One of the primary objectives of the Trump administration’s (trade) policies is to become less dependent on China, but policy implementation is poorly aligned with overall goals and too erratic. The trade war hurts everyone, but it hurts the US more than other major economic players. The price of China-decoupling is higher than just inflation: the US risks losing control of the global financial system, ABN AMRO’s economist Rogier Quaedvlieg notes.
US risks financial dominance in pursuit of manufacturing
“Trump and his advisors have at different times raised three apparent goals of this trade war: reshoring manufacturing, raising revenue to decrease the deficit, and getting better (trade) deals. If the aim is to bring back manufacturing to the US through tariff policy, you’d want to offer clear incentives for firms to invest. The Trump administration has done the opposite, with erratic, rapid policy changes, frequent reversals and delays.”
“Recent developments point toward growing evidence that the US’s major trading partners, and particularly China, have the upper hand.
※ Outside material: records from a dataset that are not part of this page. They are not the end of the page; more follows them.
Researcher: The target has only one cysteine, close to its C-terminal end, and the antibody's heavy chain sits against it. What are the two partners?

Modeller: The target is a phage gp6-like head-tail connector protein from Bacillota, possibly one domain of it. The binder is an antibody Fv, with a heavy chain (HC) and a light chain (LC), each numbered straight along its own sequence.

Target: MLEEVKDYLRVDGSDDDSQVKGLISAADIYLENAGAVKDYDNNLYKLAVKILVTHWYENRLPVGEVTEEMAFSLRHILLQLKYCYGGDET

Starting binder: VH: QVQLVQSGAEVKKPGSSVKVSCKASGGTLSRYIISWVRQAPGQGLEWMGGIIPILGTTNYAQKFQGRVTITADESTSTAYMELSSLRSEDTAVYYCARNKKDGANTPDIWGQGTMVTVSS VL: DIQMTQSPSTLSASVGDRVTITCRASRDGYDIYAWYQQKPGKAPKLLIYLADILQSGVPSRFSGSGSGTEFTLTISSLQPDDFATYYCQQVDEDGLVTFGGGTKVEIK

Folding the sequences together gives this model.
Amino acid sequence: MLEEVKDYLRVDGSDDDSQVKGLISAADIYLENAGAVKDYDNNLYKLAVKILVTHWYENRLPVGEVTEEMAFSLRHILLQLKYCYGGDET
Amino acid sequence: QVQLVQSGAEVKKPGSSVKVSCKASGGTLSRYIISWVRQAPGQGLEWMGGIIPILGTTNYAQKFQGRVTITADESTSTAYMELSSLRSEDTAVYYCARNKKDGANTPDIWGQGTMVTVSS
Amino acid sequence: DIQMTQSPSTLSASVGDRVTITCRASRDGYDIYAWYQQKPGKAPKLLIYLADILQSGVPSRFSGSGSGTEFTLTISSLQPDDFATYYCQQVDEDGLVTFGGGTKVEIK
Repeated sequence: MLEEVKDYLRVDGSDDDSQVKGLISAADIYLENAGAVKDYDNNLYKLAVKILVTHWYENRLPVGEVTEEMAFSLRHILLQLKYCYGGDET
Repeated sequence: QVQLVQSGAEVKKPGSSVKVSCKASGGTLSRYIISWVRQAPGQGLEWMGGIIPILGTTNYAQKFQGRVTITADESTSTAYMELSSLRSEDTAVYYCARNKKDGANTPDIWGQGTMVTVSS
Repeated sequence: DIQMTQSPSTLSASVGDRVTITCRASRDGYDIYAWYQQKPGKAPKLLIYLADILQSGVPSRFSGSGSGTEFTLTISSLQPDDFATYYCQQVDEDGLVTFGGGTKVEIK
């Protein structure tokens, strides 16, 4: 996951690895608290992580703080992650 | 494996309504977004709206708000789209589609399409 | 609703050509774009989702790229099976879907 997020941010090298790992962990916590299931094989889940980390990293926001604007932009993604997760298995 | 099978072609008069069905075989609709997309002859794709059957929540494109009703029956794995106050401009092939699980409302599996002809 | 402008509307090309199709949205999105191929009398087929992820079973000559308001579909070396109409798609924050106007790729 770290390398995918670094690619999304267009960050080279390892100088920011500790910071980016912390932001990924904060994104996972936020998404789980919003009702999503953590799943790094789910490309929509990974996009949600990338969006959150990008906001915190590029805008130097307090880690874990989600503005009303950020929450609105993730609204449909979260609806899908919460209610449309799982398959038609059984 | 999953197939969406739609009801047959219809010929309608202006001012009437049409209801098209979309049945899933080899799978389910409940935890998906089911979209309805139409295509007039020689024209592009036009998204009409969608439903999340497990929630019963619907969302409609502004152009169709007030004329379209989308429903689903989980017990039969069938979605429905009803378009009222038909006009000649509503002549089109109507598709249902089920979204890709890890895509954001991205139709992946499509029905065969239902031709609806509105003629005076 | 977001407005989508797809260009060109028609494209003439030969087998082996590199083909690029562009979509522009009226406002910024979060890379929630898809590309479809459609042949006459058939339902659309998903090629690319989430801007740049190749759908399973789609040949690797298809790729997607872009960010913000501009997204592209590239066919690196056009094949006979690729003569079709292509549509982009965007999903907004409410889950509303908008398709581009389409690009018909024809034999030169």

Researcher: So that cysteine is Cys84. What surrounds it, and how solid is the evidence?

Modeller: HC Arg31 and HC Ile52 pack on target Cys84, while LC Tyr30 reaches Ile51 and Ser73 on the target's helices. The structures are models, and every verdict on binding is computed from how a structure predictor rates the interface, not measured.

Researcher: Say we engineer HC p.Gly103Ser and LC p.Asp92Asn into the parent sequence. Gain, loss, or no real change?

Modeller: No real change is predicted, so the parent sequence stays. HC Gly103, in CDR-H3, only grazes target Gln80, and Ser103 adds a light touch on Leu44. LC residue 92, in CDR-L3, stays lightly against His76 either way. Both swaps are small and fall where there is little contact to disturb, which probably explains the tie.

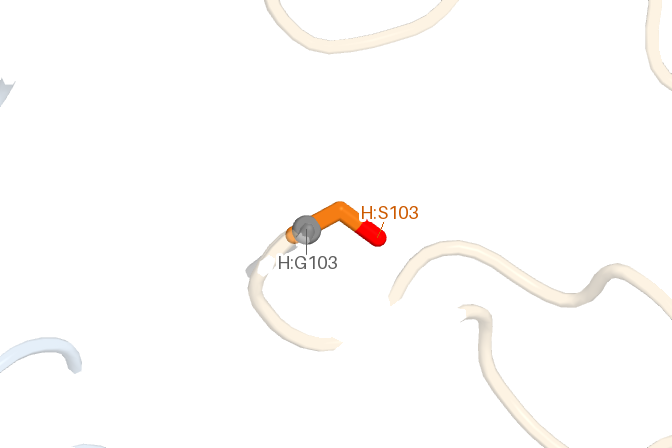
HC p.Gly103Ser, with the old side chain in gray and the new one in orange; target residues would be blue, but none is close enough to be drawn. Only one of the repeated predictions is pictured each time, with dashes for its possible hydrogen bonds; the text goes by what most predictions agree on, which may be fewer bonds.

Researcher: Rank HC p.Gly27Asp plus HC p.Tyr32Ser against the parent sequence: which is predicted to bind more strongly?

Most of the recent changes in tariff policy were undoing previously applied tariffs – forced by financial (in particular Treasury) markets – and the fear of an inflation shock in consumer goods. China retaliated because it believed it would hurt the US more than itself.”
“Finally, while China controls global manufacturing, the US controls the global financial system. In trying to bring back manufacturing, and reducing its dependence on China, the US is destroying its reputation and risks losing its dominance of the financial system, perhaps even to China. Tariffs can be unwound quickly, but regaining the world’s trust will take much longer.”